May 22, 2022

Vanthuluutru

Fine Art Of Business

Unilever restructuring, plans to reduce head count

2 min read

LONDON – Unilever is restructuring its organization around five business units — Beauty & Wellbeing, Home Care, Ice Cream, Nutrition and Personal Care — that will be managed by a central hub that will provide technology, systems and processes support. The reorganization will result in the layoffs of approximately 1,500 management-level employees globally, according to the company.

“Moving to five category-focused business groups will enable us to be more responsive to consumer and channel trends, with crystal-clear accountability for delivery,” said Alan Jope, chief executive officer. “Growth remains our top priority and these changes will underpin our pursuit of this.”

The new business model will lead to a 15% reduction in senior management roles and 5% reduction in junior management roles.

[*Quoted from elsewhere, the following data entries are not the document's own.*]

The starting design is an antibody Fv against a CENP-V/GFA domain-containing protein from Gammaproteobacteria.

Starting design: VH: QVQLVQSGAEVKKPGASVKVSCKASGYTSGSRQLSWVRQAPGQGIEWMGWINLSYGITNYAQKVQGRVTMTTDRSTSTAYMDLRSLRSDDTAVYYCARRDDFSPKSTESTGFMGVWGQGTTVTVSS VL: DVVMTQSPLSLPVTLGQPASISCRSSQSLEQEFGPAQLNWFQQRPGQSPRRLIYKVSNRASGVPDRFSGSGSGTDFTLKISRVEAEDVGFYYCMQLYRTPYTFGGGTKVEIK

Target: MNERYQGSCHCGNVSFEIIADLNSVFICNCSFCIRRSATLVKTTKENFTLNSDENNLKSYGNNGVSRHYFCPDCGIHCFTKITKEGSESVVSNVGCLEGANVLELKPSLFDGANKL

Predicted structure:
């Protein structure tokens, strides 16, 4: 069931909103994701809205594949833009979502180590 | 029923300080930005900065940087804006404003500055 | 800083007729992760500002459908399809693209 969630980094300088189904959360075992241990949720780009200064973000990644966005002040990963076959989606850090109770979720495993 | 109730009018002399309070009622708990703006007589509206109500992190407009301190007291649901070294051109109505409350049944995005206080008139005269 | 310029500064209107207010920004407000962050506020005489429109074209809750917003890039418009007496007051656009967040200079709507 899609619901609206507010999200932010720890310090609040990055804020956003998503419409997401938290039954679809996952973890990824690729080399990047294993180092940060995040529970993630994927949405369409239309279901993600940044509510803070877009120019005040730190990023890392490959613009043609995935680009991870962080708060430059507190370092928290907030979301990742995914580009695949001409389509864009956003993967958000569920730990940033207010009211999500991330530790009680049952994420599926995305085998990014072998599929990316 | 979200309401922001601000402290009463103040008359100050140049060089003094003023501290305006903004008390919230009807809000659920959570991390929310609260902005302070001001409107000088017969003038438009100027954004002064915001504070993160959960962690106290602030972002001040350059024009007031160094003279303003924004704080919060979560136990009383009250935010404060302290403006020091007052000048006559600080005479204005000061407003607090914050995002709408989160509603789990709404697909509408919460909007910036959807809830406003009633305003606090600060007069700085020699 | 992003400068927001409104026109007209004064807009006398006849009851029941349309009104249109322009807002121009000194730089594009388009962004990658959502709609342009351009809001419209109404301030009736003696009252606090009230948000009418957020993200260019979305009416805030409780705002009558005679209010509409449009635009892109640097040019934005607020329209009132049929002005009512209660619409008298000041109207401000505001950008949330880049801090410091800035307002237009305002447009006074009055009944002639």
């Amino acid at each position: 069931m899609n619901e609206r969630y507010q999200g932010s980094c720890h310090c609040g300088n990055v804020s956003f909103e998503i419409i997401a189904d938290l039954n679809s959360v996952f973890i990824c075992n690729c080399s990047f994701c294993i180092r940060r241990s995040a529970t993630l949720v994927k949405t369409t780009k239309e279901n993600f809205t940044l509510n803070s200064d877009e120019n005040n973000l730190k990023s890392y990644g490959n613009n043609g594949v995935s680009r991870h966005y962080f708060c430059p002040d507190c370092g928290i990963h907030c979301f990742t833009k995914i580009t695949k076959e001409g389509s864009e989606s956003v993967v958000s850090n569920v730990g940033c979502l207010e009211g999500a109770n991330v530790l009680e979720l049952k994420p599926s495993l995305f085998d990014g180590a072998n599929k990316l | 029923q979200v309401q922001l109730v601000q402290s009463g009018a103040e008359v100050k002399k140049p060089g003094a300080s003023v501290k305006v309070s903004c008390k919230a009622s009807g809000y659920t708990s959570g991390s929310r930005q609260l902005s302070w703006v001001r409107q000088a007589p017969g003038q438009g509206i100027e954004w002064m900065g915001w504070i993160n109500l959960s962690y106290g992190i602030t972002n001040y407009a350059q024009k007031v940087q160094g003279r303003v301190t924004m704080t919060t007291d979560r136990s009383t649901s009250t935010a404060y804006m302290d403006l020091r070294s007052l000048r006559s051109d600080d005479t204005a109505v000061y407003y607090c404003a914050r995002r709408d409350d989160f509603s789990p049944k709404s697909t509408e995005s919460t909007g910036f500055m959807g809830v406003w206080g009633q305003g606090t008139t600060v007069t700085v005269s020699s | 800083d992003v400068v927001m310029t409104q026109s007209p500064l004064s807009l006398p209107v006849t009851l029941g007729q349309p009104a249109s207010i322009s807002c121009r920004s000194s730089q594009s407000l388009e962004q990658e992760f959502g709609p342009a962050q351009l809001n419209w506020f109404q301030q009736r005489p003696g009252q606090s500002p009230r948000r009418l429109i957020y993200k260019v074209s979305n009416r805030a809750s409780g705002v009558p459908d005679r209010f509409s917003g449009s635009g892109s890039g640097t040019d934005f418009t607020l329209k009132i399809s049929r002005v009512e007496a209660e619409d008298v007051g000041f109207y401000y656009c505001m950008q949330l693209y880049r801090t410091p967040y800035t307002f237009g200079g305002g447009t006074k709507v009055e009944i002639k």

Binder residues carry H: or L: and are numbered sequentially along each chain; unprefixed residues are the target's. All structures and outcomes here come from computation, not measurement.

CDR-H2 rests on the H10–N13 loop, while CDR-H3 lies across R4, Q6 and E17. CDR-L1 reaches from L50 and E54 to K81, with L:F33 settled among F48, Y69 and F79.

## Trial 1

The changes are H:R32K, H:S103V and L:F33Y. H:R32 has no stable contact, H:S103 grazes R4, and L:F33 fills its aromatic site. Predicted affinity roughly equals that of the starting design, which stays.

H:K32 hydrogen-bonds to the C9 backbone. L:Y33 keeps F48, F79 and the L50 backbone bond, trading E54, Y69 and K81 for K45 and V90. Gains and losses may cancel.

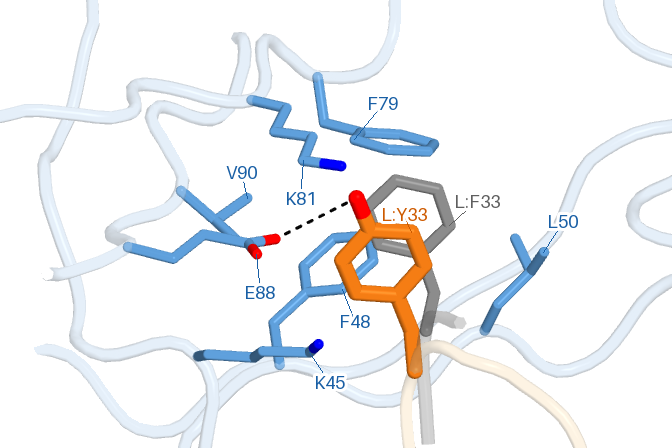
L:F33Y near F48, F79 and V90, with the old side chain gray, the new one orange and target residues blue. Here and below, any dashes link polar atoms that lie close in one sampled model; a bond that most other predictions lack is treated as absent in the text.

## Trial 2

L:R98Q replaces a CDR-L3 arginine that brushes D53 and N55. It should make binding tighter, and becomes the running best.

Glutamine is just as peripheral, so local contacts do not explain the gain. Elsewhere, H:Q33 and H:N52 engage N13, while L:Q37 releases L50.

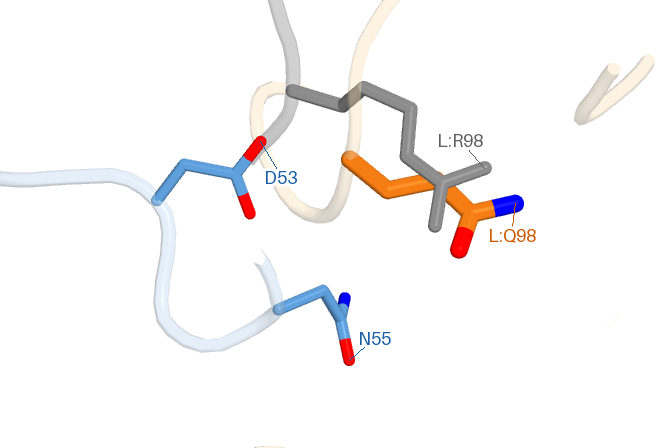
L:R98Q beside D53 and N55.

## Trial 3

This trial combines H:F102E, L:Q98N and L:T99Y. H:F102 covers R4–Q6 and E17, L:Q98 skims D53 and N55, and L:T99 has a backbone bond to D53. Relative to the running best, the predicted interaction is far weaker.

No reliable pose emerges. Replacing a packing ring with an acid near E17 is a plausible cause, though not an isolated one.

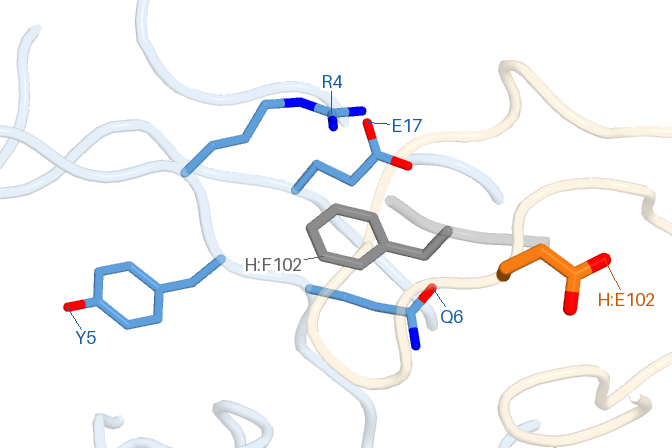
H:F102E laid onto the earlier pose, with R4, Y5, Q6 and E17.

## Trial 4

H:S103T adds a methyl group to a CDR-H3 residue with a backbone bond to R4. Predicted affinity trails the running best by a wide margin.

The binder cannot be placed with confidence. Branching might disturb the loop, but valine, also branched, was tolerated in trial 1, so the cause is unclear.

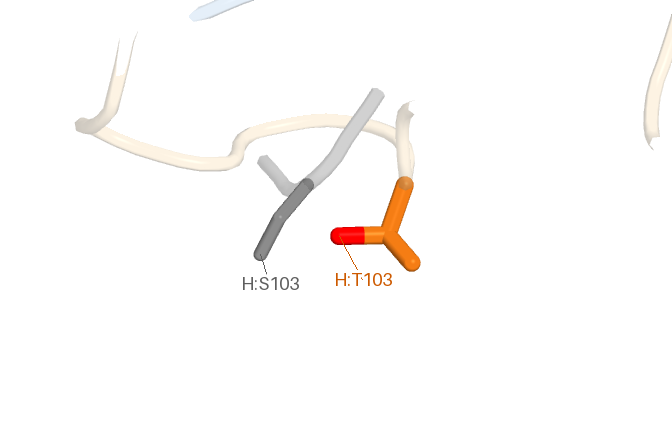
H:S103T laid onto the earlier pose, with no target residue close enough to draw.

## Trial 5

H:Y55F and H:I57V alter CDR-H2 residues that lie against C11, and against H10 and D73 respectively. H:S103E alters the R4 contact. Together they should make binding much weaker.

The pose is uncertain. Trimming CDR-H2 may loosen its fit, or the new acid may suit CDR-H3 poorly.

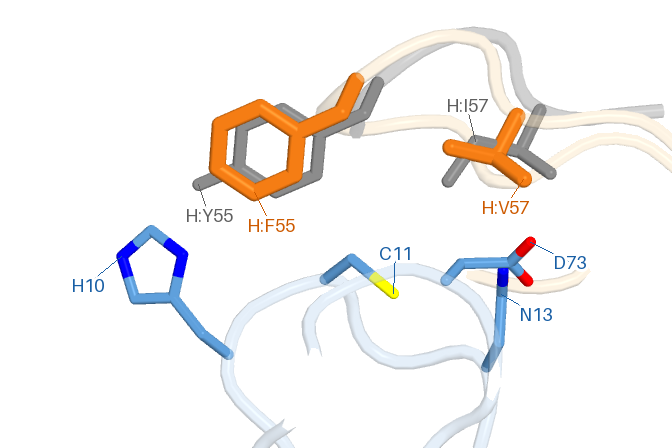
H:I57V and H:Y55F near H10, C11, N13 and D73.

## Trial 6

The company said it did not expect the layoffs to affect factory teams.

As part of the reorganization, Hanneke Faber, current president of Foods & Refreshment, has been named president of the Nutrition unit, which will include brands focused on cooking, snacking, functional nutrition, plant-based meat and food solutions.

Matt Close, currently executive vice president of Ice Cream, has been appointed president of the business unit. Ice cream brands owned by Unilever include Ben & Jerry’s, Breyers, Magnum, Talenti and others.

Within the new central hub, Reginaldo Ecclissato, current chief supply chain officer, will lead the supply chain and Unilever business operations as chief business operations officer. Nitin Paranjpe, chief operating officer, will take on a new role as chief transformation officer and chief people officer, leading the business transformation, and heading human resources.

Ramsey Baghdadi, consumer analyst at GlobalData, London, a market research company, said the reorganization reflects changes in the global market since the onset of the COVID-19 pandemic.

“Although COVID-19 restrictions have been alleviated in many countries, 45% of consumers are still concerned about the pandemic when visiting shops, according to a survey by GlobalData,” he said. “Shop visitor numbers remain lower than pre-pandemic periods, and this is a direct barrier to a significant portion of Unilever’s portfolio that relies on impulse buys. No longer can the company be supported by boosts from panic buying. New product launches and specialized products will likely see less consumer engagement, and sales will ultimately slow.

“However, Unilever has been flexible before. It quickly recognized emerging consumer behaviors such as working from home, for example, and was just as quick to react, with the likes of innovative channel strategies such as direct-to-consumer.”